Эпопея рухнула. Город давил на мозг. И я отправился в деревню, в те псковские святые места, куда наш брат писатель ездит в разные трудные моменты жизни. Приезжают выгуливаться после длительного служебного застолья. Или попробовать чудесных солений и варений старожилов этого края. В круглые и полукруглые литературные даты там устраивают поминки и даже парады, которыми командуют литературные генералы.
Приезжают сюда и за вдохновением, когда последнее угасло. Эти напоминают магометанских женщин, молящихся у могилы святого о прекращении бесплодия.

2

Была зима, мороз, снега, ранний вечер, черный лес, белые березы и красное солнце за холмами.
Заиндевелые лошадки тащили сани, из саней падали на снег охапки зеленого сена. Накатанные санями колеи блистали под низким солнцем, как стальные рельсы.

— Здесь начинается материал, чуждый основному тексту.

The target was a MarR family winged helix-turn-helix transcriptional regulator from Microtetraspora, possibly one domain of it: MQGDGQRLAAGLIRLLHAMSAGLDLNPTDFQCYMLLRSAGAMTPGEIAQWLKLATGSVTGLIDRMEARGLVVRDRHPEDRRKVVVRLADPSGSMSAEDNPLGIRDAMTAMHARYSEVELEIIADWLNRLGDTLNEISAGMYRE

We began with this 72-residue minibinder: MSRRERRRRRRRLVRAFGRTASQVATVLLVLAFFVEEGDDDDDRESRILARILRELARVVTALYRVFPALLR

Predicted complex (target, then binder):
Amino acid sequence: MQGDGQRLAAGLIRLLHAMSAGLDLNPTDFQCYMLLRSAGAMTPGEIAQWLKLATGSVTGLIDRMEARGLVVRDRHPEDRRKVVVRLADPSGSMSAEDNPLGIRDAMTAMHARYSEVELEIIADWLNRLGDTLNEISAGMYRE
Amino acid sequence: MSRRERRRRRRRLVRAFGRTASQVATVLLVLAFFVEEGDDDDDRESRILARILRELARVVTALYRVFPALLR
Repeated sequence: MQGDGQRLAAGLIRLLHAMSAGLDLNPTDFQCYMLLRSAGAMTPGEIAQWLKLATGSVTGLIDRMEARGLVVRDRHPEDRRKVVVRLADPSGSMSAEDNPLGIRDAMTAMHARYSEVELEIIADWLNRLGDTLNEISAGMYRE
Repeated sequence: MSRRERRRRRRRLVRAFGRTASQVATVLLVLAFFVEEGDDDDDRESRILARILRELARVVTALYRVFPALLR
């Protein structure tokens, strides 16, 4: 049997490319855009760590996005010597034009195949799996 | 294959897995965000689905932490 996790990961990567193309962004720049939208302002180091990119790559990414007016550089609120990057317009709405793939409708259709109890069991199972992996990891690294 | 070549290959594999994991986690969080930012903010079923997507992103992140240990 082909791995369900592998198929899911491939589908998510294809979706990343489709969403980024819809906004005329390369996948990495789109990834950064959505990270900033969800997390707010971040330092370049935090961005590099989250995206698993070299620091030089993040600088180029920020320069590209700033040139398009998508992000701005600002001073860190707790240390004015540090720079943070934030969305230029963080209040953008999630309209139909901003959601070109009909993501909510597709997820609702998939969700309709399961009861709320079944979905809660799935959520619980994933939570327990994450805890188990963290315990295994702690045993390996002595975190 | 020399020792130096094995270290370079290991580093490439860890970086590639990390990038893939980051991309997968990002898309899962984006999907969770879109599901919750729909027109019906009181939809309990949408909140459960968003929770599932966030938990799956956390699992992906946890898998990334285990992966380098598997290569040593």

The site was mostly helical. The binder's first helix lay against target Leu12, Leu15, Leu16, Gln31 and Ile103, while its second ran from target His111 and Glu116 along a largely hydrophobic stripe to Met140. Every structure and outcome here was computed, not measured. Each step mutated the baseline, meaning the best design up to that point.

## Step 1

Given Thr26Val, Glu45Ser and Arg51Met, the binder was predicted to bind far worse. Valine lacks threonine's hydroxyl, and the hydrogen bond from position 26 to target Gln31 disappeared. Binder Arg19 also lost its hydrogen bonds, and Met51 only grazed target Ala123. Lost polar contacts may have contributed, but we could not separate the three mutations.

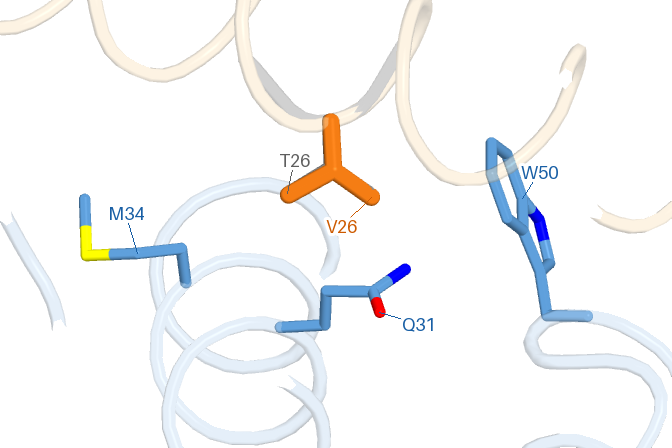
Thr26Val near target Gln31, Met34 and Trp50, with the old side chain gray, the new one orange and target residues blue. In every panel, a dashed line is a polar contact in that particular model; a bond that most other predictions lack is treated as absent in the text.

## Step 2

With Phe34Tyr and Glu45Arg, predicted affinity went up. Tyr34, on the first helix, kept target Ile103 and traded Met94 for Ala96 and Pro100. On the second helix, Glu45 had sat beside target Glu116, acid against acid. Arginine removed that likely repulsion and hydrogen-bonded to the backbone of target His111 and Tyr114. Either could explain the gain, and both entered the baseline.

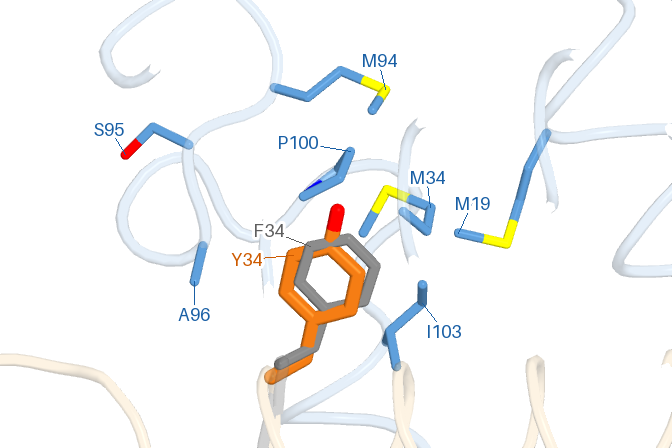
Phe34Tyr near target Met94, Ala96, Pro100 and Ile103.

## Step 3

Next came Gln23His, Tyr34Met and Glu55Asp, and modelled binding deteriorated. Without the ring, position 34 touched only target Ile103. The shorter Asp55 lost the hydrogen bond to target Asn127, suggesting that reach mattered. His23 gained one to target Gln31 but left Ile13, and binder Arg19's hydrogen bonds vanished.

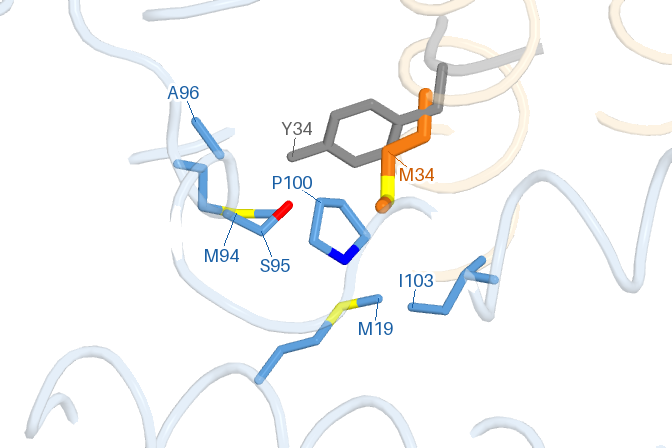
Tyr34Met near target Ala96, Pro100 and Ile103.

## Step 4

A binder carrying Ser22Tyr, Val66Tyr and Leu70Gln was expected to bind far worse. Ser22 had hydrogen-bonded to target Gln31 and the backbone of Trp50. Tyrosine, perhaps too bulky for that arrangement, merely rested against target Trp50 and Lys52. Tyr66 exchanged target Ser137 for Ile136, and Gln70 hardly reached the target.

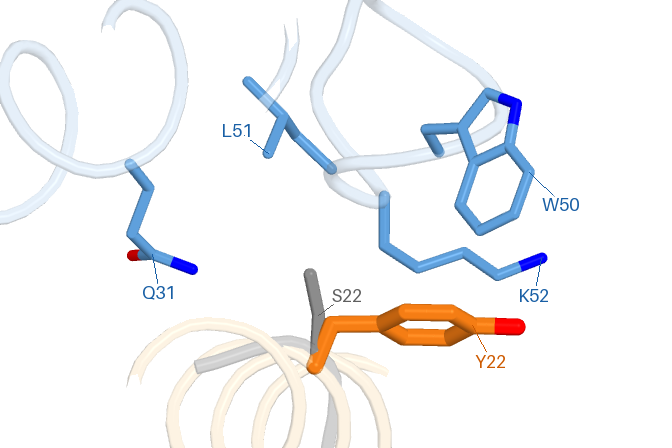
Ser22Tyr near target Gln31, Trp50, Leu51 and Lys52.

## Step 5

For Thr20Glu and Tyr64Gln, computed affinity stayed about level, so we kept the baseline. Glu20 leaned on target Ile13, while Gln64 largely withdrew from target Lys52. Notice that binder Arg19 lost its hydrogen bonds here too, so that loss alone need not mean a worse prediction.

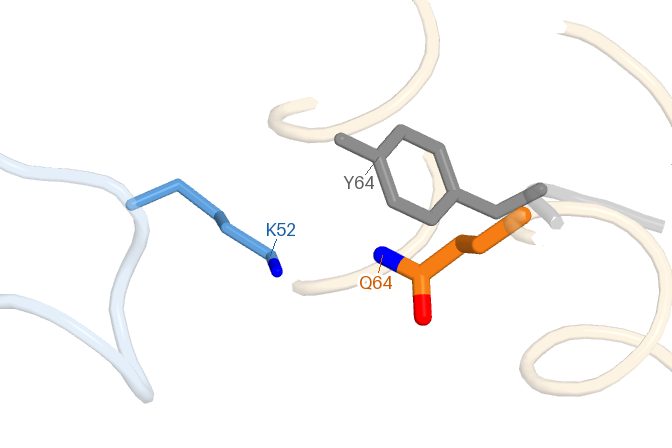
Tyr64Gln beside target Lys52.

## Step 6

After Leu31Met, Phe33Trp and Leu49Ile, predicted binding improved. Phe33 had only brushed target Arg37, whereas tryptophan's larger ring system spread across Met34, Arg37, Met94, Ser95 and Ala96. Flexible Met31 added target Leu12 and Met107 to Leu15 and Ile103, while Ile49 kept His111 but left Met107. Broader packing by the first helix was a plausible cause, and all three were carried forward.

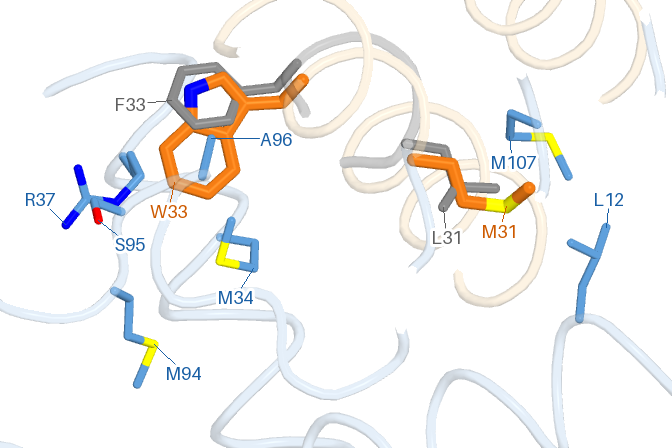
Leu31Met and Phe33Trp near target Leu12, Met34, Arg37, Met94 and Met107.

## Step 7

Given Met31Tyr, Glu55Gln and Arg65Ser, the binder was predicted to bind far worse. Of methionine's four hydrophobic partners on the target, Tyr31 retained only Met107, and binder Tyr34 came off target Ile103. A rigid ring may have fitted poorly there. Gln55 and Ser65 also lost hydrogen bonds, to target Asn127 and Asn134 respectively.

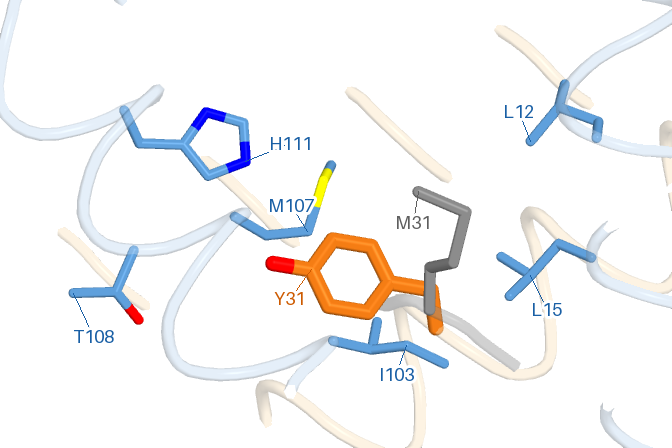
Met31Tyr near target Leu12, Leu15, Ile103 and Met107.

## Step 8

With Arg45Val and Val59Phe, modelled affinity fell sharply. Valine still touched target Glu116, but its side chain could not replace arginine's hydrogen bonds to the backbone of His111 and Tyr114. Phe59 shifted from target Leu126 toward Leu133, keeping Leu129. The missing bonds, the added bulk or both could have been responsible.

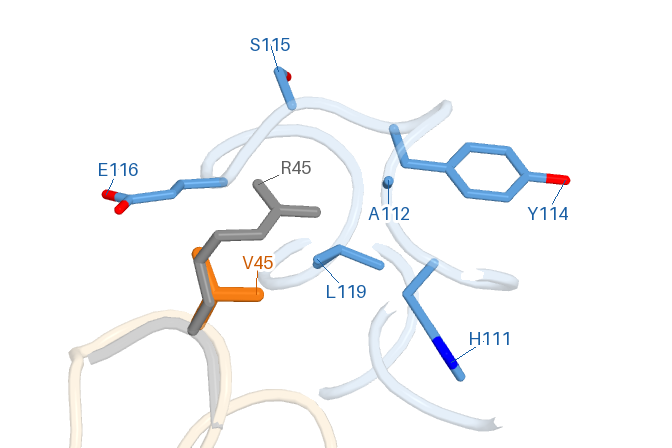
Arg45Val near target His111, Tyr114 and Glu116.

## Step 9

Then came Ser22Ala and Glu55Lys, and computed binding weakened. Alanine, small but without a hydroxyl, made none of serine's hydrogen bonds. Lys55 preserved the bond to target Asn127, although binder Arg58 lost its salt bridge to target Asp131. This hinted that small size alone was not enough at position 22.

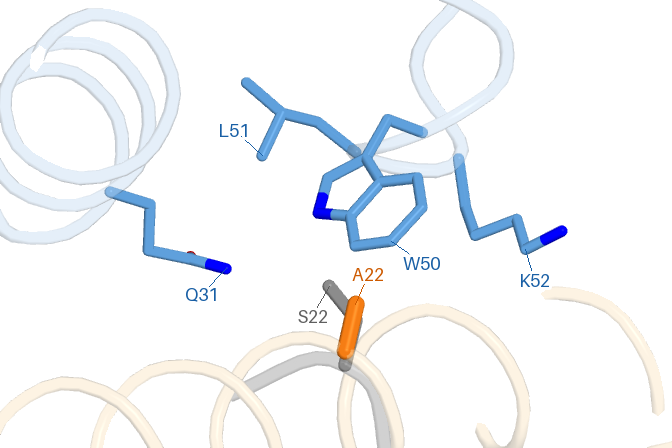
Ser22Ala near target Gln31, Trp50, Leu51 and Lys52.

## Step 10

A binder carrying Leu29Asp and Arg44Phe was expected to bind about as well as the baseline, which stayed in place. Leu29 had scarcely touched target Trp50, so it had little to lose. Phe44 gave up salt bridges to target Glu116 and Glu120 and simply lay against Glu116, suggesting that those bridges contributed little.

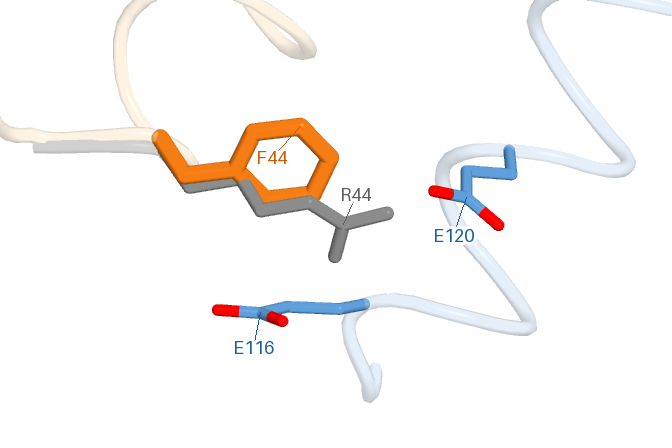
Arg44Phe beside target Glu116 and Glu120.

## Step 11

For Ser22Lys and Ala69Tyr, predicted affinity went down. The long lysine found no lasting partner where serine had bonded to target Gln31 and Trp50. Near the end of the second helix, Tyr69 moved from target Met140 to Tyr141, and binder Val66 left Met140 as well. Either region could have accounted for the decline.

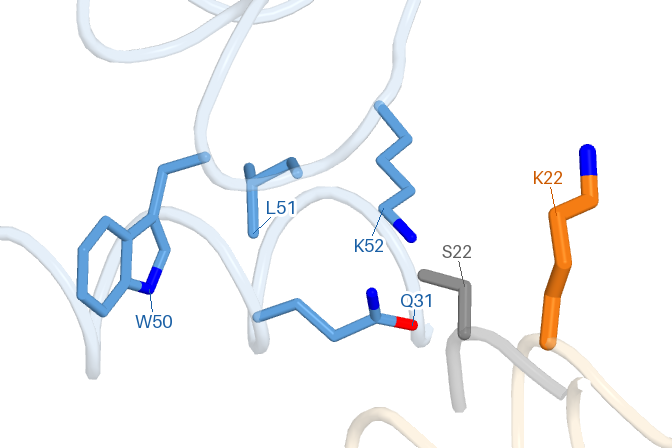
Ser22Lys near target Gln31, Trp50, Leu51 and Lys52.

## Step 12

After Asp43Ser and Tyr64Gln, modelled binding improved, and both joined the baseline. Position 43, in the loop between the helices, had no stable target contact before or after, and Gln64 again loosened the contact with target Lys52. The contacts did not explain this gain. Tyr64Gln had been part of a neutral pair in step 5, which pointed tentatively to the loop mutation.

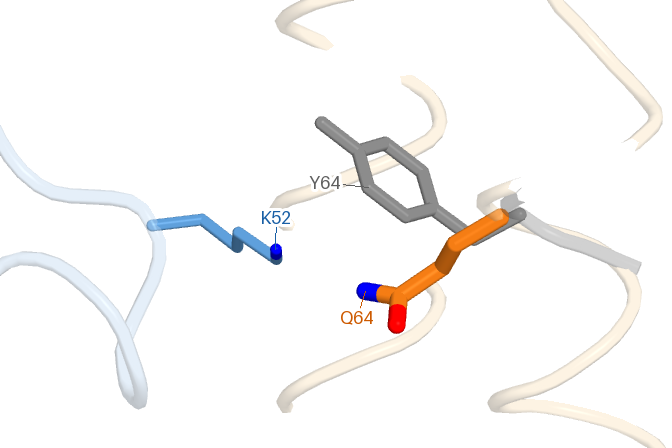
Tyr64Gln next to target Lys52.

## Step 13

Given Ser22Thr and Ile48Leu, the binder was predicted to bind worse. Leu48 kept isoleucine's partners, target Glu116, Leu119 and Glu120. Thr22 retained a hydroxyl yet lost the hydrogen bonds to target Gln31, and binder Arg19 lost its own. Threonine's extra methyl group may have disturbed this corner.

Меня приютили две чудесные девушки. Они отдали мне одну комнату в маленьком деревенском домике на окраине. Только промерзшая почта и продуктовый синий ларек стояли рядом с домиком.
Глубокие снега рождали вокруг глубокую тишину. За домиком падал к речке обрыв. По обрыву росли ольхи и рябины, они стучали по ночам обледенелыми ветками. А за яблоневым садом виднелся старинный барский дом и строения усадьбы.
Мои хозяйки рано утром, еще в полной темноте, поднимались на работу. Они хохотали, споласкивая свои носы ледяной водой, и топали валенками, чтобы согреться, – к утру домик совершенно промерзал. Но девушки умели смеяться любому пустяку и смехом помогали себе и другим жить. Они баловали меня, сами приносили дрова из сарая, и становилось неудобно из-за этого. И когда морозные поленья с грохотом летели на пол возле печки, мы ругались. Я ругался, высунув из-под одеял только кончик своего носа. А они ругались и хохотали, отряхивая со своих пальтишек щепки и цепкий снег. Потом они исчезали, кинув на птичью кормушку возле крыльца крошек или крупы. И когда синий рассвет начинал пробиваться сквозь замерзшие стекла, я слышал через стенку домика стук птичьих носов по дну кормушки.
Я вылезал из-под одеял, дрожал, закуривал и топил печки. И когда с оконных стекол сползал лед, садился к столу. Все тот же лист торчал из машинки, и отчаяние захлестывало душу. Работа не шла, а тут еще надвигался очередной период безденежья.
«Мы все торопимся, – думал я. – Зачем? Правильно ли торопить время? Мы живем один раз, и надо помнить об этом. Разве успеешь понять себя, если все время торопишься? Размышления предполагают спокойствие. Надо тихо читать тихие и мудрые книги.